Barkley shook his head grimly. “You don’t want to get mixed up with the Brogger boys,” he cautioned. “They’re not outlaws, they’re just crazy.”
It took until trunk number eleven for Eustace to wheedle the full story of
Olaf and Frederick Brogger from Barkley. They were two brothers in their early thirties. Born of a Norwegian father and a Scotch-Irish mother, they were hated by the god-fearing Norwegians in the county because they gave Norwegians a bad name. Rejecting the farm life of their father, they had purchased a small spread where they raised enough stock to get by, though many said that it was not their skinny herd of cattle, but thievery around the Deadwood area that brought them the little money they had. Nothing had ever been proven, however, though it was felt that the Broggers had more luck than skill or intelligence.
“Mean as coyotes but a lot dumber,” was Barkley’s studied opinion. “Used to come to the saloon, bother people. Zed told ‘em not to come back no more, so they went down to Terry, but even the women there won’t have nothin’ to do with them. Cause fights, sometimes people been found beaten, but they won’t say who ‘twas done it. One time a few years back Zed found a feller beat somethin’ awful—died without comin’ to. He’d been in an argument with Fred Brogger a few days before.”
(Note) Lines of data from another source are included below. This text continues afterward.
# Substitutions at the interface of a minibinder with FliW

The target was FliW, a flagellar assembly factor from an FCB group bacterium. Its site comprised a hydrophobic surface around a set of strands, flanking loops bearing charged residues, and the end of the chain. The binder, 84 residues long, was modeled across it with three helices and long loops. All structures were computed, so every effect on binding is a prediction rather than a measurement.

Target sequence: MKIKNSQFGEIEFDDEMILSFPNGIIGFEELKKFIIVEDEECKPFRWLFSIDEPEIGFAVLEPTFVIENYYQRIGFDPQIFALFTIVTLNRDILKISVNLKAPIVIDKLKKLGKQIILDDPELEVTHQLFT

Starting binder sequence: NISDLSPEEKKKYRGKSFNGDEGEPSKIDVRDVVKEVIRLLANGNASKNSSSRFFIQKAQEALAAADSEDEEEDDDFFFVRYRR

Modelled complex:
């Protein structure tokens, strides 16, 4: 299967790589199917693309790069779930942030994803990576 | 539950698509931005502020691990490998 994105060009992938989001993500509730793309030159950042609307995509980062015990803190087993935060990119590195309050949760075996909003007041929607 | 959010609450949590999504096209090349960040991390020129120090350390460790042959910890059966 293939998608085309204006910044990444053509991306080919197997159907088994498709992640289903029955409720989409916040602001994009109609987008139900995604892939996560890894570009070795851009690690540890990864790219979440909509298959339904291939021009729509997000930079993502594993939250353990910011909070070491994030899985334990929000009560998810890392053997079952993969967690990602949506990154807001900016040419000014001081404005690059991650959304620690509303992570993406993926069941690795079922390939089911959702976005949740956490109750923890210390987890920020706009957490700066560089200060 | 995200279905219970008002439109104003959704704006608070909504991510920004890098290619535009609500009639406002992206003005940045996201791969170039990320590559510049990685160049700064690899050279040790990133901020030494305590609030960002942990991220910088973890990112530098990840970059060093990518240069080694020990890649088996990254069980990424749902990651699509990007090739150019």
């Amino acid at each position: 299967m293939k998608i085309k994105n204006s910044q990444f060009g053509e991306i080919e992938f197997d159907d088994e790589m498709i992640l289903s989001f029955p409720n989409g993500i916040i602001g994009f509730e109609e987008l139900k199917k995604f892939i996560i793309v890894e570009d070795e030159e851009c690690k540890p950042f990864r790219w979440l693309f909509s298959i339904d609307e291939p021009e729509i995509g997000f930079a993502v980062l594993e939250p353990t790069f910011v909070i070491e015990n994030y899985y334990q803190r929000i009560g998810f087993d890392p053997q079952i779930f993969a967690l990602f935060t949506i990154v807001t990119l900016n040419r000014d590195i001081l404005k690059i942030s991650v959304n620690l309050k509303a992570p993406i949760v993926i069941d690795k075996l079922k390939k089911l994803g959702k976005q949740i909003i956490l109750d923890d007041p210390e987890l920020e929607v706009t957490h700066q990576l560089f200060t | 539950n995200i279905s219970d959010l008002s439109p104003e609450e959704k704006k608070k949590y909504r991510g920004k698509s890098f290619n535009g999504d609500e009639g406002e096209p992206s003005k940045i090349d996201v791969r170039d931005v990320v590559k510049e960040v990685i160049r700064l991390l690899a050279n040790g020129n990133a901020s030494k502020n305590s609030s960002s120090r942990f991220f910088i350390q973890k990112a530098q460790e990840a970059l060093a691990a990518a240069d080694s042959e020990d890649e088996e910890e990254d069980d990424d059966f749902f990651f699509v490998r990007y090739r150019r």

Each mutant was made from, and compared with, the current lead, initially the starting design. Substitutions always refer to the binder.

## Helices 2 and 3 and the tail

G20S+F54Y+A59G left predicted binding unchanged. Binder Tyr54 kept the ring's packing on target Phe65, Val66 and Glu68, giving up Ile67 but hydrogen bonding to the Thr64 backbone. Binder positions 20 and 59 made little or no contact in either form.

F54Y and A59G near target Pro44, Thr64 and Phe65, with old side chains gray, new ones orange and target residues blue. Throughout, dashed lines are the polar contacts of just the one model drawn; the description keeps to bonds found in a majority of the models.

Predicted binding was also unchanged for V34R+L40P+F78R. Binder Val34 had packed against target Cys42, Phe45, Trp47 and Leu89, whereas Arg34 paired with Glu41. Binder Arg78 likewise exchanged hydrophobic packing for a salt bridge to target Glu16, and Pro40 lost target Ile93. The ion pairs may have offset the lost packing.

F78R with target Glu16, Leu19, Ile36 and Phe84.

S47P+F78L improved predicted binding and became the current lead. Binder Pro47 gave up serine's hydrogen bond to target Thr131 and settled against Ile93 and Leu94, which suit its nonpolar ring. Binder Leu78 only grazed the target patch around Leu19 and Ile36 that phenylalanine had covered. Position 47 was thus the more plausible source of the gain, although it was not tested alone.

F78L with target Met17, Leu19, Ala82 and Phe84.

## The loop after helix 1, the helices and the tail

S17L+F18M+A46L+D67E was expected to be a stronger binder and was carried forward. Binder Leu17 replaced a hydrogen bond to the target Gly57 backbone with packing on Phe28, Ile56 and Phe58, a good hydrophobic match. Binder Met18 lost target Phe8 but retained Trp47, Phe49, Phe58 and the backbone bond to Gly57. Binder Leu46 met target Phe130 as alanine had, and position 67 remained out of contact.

“Fred—is he the worse?” Eustace inquired.
“You could say. Olaf ‘s quieter, but still waters run deep. Fred’s the loud one, and Olaf does what he says.”
Th poor lad, thought Eustace. No doubt influenced by his evil older brother to follow a life of crime. And he thought of the illustration on page 362, of Jack Binns placing a protective left arm around Maria’s (now Eustace’s) shoulder, while his right hand pointed a pistol at his former partner in crime, Texas Bill Wyatt—
“So,’ Wyatt sneered, ‘throwin’ over yer old pard fer a skirt!’”
Jack Binns had seen the light. Love had made him do so. And Eustace had read time and again that love was capable of a great many such things.
“I’d like to meet them,” he told Barkley.